İsrail Başbakanı Benjamin Netanyahu’nun Gazze’deki insani duruma ilişkin yaptığı “Gazze’de kimse açlıktan ölmüyor” açıklaması, bölgede yaşanan insanlık dramını gözler önüne serdi. Bu sözler, birçok insani kuruluşun ve tanıkların ifadeleriyle çelişiyor. Bu haber, Netanyahu'nun açıklamalarının arka planını detaylı bir şekilde inceleyerek, Gazze'deki gerçek durumu ortaya koymayı amaçlıyor.
Birleşmiş Milletler (BM) ve birçok insani yardım kuruluşunun raporlarına göre, Gazze'deki gıda durumu alarm veriyor. 2023 yılı itibarıyla bölgedeki insanların %80'inden fazlası insani yardıma muhtaç durumda. Gazze'ye uygulanan ablukalar, ekonomik sıkıntılar ve son yıllarda artan çatışmalar, burada yaşayan insanların yaşam standartlarını derinden etkiledi. BM’deki Gıda ve Tarım Örgütü (FAO) ve UNICEF, bölgedeki gıda güvenliğinin kritik seviyelere ulaştığını belirtiyor. Özellikle çocuklar ve yaşlılar, açlık ve yetersiz beslenme nedeniyle büyük tehdit altındalar.
Son yapılan bir araştırmaya göre, Gazze’deki çocukların %50’si yetersiz beslenme sorunuyla karşı karşıya. Çocukların büyüme ve gelişim süreçlerinin olumsuz etkilendiği bu dönemde, onların sağlıklı bir geleceğe sahip olmaları her zamankinden daha zor hale geliyor. Ekonomik zorluklardan ötürü aileler, temel gıda maddelerine ulaşmakta zorlanıyor, ve bu da açlık oranlarını artırıyor.
Gazze'deki gerçekleri yansıtan birçok tanık ifadesi, insani krizin boyutlarını gözler önüne seriyor. Şehirde yaşayan halk, her gün temel ihtiyaçlarını karşılamakta büyük zorluklarla karşı karşıya kalıyor. Birçok aile, günlük gıda masraflarını karşılamakta zorlandıklarını ve çoğu zaman aç kaldıklarını paylaşıyor. Bir Gazze sakini olan Fatma, “Çocuklarıma daha iyi bir yaşam sunmak istiyorum ama bazen bir ekmek parası bile bulamıyorum,” diyerek durumu özetliyor.

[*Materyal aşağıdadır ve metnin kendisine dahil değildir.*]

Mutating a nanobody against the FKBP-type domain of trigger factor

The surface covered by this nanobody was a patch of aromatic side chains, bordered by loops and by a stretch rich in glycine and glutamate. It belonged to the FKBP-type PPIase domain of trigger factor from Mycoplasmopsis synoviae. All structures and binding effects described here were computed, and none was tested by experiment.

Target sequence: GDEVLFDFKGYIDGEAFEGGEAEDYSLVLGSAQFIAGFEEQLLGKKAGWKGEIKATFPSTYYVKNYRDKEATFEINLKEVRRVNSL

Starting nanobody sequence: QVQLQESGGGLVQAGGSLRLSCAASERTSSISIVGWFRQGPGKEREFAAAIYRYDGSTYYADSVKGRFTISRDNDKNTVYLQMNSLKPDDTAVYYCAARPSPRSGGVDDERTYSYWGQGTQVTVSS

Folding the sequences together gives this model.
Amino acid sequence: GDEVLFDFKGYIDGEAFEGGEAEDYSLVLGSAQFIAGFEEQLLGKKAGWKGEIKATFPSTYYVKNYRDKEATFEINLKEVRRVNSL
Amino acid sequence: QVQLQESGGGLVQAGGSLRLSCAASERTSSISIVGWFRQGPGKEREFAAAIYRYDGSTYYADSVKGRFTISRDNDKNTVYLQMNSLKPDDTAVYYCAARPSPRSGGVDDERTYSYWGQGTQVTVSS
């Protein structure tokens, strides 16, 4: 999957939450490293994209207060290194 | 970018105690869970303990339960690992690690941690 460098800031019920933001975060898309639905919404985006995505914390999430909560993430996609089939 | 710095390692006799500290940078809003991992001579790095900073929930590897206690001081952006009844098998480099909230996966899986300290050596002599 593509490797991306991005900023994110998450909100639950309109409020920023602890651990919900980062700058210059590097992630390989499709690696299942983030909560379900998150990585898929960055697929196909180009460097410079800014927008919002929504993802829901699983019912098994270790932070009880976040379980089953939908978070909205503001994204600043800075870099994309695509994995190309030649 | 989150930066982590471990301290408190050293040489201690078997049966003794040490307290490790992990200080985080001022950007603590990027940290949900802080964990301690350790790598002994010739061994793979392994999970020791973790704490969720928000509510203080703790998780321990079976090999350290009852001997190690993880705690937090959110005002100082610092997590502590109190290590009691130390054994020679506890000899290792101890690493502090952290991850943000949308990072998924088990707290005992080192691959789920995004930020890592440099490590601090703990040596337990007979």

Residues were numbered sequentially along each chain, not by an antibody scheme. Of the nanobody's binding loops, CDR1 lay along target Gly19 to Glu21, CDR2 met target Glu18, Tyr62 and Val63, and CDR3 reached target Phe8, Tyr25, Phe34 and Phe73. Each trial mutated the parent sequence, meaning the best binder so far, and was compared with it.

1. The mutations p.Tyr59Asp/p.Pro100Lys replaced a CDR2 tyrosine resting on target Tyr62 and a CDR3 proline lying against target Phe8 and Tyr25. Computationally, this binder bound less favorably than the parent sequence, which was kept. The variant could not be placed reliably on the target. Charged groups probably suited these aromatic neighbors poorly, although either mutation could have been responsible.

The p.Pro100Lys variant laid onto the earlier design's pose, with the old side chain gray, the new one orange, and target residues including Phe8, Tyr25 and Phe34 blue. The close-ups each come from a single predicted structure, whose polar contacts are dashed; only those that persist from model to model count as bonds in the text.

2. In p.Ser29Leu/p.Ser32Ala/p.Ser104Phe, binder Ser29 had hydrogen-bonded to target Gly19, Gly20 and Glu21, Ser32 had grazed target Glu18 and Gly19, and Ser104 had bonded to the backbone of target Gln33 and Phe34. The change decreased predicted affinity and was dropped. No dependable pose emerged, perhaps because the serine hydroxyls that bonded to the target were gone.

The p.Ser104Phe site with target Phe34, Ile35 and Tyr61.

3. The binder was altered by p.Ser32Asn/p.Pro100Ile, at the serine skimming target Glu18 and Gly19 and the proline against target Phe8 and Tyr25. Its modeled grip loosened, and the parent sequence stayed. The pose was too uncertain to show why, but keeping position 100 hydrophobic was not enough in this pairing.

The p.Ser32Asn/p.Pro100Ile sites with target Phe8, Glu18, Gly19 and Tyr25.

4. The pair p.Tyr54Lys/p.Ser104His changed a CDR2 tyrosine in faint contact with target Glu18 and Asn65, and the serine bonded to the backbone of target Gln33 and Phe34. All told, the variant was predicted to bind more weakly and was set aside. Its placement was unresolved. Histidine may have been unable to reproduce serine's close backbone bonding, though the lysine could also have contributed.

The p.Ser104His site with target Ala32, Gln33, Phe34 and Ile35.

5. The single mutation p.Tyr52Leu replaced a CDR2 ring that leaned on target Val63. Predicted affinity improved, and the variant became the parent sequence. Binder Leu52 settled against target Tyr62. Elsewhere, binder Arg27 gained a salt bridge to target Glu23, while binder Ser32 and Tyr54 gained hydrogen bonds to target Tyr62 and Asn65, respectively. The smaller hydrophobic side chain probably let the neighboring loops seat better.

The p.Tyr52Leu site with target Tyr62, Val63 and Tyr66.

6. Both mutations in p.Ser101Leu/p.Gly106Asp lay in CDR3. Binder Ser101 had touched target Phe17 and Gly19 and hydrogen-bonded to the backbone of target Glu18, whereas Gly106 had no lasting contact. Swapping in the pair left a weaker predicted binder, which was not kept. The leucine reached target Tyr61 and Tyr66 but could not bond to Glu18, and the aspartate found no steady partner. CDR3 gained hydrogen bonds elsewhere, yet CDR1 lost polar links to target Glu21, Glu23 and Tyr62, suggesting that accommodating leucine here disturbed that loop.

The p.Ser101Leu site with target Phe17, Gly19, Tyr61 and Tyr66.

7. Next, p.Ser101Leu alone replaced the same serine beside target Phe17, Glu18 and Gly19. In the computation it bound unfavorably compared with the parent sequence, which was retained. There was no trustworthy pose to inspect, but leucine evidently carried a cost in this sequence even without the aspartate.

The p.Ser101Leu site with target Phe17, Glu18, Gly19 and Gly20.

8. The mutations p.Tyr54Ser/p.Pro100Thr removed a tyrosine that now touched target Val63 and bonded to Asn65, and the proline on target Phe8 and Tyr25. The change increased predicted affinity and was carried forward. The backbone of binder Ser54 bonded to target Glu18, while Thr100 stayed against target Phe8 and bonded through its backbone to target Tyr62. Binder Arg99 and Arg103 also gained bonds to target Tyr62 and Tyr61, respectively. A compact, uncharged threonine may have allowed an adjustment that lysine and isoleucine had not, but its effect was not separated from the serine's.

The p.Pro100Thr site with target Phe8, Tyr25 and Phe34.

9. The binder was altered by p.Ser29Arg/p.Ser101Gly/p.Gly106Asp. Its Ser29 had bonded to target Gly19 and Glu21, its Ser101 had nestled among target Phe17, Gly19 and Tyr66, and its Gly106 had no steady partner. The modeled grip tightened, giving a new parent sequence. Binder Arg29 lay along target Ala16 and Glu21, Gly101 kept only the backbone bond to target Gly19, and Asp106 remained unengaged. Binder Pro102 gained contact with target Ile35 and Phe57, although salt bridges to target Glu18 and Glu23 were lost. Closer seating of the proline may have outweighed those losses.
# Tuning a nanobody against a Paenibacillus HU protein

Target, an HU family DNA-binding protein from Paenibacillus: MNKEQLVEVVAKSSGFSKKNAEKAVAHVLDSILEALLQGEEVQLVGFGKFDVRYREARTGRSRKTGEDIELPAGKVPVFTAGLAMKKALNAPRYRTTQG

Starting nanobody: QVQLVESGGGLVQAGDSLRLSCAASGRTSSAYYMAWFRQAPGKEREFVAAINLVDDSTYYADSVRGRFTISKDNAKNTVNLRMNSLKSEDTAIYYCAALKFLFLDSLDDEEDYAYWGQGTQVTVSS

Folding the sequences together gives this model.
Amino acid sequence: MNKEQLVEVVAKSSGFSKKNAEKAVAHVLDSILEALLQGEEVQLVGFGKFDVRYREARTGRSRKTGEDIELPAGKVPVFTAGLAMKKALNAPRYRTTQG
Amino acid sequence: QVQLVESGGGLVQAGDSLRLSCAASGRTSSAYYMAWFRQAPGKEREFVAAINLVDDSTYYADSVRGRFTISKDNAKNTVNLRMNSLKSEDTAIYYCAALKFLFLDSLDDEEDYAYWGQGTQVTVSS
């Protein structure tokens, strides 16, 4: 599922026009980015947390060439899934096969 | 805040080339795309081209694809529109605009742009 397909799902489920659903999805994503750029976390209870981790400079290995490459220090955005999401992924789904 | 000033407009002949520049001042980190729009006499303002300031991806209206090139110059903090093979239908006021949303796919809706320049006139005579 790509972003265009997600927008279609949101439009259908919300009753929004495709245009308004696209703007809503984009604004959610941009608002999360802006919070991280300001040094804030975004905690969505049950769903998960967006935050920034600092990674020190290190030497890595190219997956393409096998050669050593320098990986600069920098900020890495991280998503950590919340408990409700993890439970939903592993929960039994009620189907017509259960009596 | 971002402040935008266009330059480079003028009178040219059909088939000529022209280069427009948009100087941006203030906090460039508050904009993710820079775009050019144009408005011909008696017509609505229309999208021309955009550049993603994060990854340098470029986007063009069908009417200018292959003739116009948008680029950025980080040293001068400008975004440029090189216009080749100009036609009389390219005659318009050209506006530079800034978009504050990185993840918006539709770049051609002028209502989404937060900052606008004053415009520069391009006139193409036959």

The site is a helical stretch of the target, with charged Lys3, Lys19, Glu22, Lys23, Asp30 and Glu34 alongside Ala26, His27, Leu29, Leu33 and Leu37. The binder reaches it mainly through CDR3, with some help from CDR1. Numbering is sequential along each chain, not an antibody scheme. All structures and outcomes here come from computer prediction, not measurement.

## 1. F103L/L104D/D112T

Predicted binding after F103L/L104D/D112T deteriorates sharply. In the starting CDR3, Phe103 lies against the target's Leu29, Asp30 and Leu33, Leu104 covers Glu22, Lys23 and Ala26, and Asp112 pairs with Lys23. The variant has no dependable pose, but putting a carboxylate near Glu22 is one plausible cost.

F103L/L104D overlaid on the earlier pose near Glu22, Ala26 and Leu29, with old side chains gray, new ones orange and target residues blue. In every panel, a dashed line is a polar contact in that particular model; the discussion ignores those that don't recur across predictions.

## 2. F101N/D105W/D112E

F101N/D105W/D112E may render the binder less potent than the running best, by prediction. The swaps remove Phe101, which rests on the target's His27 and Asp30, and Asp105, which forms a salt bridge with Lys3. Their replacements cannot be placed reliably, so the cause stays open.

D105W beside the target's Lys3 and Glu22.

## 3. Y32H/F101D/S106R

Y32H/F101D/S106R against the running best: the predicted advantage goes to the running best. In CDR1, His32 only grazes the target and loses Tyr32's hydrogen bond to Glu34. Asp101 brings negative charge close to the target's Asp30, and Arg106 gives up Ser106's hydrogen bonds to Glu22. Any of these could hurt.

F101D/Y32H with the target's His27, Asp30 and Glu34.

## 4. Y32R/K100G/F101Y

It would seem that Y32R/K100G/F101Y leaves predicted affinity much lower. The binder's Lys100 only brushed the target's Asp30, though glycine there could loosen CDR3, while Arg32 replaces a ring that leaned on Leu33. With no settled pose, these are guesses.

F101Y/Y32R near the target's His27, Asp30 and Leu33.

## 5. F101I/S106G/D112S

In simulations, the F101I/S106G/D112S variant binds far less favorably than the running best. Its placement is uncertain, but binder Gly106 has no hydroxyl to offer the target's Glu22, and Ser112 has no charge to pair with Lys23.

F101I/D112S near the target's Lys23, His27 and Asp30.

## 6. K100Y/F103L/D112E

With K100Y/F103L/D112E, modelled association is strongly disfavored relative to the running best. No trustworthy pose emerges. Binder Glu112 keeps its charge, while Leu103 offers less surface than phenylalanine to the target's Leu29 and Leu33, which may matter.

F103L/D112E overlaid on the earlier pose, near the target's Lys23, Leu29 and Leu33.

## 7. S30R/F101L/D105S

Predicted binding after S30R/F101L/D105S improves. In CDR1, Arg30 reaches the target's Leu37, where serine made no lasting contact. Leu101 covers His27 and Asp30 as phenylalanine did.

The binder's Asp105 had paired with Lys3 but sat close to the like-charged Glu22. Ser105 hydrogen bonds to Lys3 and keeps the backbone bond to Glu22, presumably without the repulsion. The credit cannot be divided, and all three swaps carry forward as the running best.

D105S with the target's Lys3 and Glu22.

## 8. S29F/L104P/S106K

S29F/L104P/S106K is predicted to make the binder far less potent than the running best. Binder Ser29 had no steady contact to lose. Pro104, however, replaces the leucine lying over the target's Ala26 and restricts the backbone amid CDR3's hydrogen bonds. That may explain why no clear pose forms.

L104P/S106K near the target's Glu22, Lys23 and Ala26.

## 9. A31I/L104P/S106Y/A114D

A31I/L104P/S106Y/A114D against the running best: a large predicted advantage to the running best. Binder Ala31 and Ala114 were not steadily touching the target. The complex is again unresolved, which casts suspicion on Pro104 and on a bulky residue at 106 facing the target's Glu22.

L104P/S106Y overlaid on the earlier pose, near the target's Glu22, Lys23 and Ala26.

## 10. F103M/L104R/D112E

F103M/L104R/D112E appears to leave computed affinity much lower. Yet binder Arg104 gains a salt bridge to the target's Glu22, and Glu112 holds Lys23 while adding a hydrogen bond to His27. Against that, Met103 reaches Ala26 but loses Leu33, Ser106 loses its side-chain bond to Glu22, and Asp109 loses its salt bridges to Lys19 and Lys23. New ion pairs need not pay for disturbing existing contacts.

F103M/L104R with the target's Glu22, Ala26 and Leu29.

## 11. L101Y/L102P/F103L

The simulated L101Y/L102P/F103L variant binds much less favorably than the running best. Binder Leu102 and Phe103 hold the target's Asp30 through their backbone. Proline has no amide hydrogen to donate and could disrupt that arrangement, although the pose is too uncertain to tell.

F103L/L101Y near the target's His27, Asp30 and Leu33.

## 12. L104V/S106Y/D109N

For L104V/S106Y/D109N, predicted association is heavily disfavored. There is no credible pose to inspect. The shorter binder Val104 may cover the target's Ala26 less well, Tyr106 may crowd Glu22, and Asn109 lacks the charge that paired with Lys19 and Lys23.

Başka bir tanık olan Ali, marketlerdeki fiyatların sürekli yükseldiğini ve insanların temel ihtiyaç maddelerini almakta güçlük çektiğini belirtiyor. “Geçen yıl bir kilogram pirinç 5 şekeleydi, şimdi 15 şekeli. Ne alacağımızı bilemiyoruz,” diye konuşan Ali, ablukaların ve ekonomik krizlerin yarattığı zor koşullara dikkat çekiyor. Bu ifadeler, Netanyahu’nun açlık iddialarına ne kadar uzak bir perspektiften baktığını gösteriyor.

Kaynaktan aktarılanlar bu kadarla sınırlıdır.